But to read is always to read something. Naturally, if it is to exist the history of reading must be radically distinguished from a history of what is read: 'The reader emerges from the history of the book, in which he has long been merged, indistinct.... The reader was taken to be the effect of the book. Today he becomes detached from those books whose mere shadow he was supposed to be. And now that shadow is unshackled, it takes on relief and acquires an independence.' That founding independence is not an arbitrary liberty. It is limited by the codes and the conventions that regulate the practices of a membership community. It is also limited by the discursive and material forms of the texts read.
'New readers make new texts and their new meanings are a function of their new forms.' D. F. McKenzie perspicaciously notes here the dual set of variations - variations in the readers' resources and in textual and formal mechanisms - that any history that takes on the task of restoring the fluid and plural signification of texts must take into account. One can profit from McKenzie's dictum in several ways: by noting the major oppositions that distinguish the various modes of reading from one another; by specifying the practices most popular among readers; by focusing attention on the publishing formulas that offer old texts to new readers of a humbler sort and in greater number.

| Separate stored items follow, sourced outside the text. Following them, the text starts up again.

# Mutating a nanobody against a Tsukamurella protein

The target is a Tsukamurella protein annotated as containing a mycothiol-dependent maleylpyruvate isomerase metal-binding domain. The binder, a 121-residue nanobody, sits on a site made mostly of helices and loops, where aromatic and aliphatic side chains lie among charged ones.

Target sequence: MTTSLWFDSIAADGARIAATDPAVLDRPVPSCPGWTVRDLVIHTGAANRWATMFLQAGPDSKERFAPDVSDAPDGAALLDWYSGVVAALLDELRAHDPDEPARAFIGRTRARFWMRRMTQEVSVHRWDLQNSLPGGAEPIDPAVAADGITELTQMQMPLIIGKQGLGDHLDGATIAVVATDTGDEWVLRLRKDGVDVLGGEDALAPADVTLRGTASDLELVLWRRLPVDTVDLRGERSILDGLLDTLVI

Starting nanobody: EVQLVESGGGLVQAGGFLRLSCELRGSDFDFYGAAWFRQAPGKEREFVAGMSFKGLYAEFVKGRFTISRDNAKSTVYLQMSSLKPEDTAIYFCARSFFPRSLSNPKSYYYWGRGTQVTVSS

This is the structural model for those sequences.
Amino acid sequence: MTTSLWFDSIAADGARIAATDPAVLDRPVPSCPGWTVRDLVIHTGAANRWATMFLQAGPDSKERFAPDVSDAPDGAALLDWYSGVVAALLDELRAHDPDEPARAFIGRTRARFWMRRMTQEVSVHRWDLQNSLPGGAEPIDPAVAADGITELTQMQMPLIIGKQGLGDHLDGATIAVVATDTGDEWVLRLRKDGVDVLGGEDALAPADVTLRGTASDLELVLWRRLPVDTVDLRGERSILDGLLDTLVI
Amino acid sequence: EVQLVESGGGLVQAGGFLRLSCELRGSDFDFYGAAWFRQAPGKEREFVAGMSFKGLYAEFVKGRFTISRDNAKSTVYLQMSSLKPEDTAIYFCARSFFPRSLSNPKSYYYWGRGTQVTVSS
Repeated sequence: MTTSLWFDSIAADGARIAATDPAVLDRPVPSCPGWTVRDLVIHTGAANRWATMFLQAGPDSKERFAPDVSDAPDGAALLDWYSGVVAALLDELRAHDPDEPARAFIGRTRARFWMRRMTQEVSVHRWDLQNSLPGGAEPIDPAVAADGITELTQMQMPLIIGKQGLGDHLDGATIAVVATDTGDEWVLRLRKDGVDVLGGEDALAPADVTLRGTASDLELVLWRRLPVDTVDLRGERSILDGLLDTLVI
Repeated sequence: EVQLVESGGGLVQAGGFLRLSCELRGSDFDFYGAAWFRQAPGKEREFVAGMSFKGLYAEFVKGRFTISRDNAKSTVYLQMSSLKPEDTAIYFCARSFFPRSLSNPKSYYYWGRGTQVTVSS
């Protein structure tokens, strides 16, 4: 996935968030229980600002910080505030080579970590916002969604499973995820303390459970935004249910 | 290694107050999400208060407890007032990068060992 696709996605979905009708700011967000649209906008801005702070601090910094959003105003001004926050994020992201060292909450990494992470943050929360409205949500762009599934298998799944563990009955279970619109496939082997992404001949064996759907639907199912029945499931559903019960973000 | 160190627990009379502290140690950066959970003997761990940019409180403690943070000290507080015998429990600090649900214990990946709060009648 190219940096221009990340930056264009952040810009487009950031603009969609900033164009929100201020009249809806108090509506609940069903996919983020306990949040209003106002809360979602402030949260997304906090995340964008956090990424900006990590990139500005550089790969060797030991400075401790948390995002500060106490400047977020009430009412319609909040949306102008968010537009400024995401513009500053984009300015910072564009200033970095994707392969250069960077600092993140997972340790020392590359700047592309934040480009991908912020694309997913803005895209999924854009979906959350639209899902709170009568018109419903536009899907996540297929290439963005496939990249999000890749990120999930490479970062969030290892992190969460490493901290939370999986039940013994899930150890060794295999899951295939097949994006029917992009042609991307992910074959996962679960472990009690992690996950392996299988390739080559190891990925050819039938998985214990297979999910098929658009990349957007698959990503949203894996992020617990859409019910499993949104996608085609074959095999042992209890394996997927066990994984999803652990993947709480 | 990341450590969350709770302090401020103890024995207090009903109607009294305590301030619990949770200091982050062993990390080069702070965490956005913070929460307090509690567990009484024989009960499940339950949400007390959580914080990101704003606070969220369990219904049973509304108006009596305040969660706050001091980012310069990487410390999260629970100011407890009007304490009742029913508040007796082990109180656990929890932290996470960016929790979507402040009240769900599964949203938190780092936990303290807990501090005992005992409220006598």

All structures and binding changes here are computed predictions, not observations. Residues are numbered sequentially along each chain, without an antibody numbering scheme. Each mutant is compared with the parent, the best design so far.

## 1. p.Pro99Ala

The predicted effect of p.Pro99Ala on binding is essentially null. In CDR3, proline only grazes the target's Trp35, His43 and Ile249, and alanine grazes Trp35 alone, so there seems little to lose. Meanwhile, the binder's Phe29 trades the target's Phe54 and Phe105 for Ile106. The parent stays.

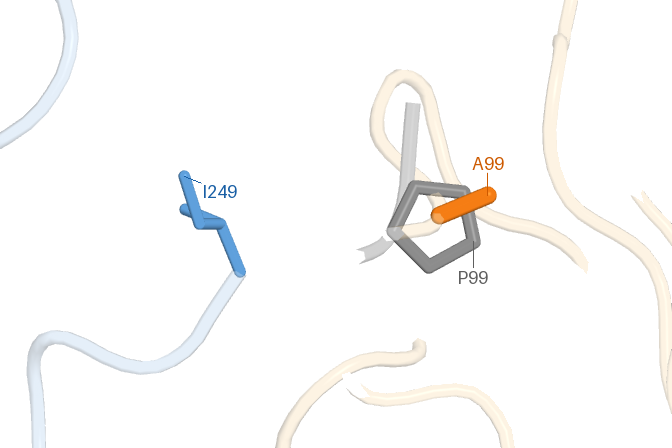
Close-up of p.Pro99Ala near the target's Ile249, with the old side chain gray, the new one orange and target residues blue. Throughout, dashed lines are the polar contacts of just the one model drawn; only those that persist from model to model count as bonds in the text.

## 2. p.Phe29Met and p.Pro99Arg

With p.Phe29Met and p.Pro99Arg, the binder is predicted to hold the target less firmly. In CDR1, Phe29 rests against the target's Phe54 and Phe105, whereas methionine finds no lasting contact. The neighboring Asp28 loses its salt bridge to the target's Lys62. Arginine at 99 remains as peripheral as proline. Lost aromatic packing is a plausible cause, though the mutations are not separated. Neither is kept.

This perspective reflects a dual dissatisfaction with the history of the book in France in the last twenty or thirty years, where the historians' chief concern has been to measure the unequal presence of the book in the various groups that made up the society of the ancien rgime. This led to the construction (incidentally, quite necessarily so) of indicators to reveal cultural gaps at a given place and time: among such indicators are the percentage of probate inventories mentioning ownership of books, the classification of book collections according to the number of works they included, and thematic description of private libraries according to the place that the various bibliographical categories occupy in them. In this perspective, giving an account of the reading matter of the French between the sixteenth and the eighteenth century was above all a question of constructing data sets, establishing quantitative thresholds, and noting the cultural equivalents of social differences.
These procedures were adopted collectively (by the author of the present work among others), and they permitted the accumulation of a body of knowledge without which further investigation would have been inconceivable. They raise problems, however. First, such procedures rest on a narrowly sociographic conception implicitly postulating that cultural cleavages are necessarily organized according to pre-existent social divisions. I think we need to reject this dependence that relates gaps in cultural practices to a priori social oppositions, whether on the macroscopic scale of contrasts between dominant and dominated or between the elites and the people or on the scale of smaller differentiations, as for example among social groups in a hierarchy of conditions, professions, or levels of wealth.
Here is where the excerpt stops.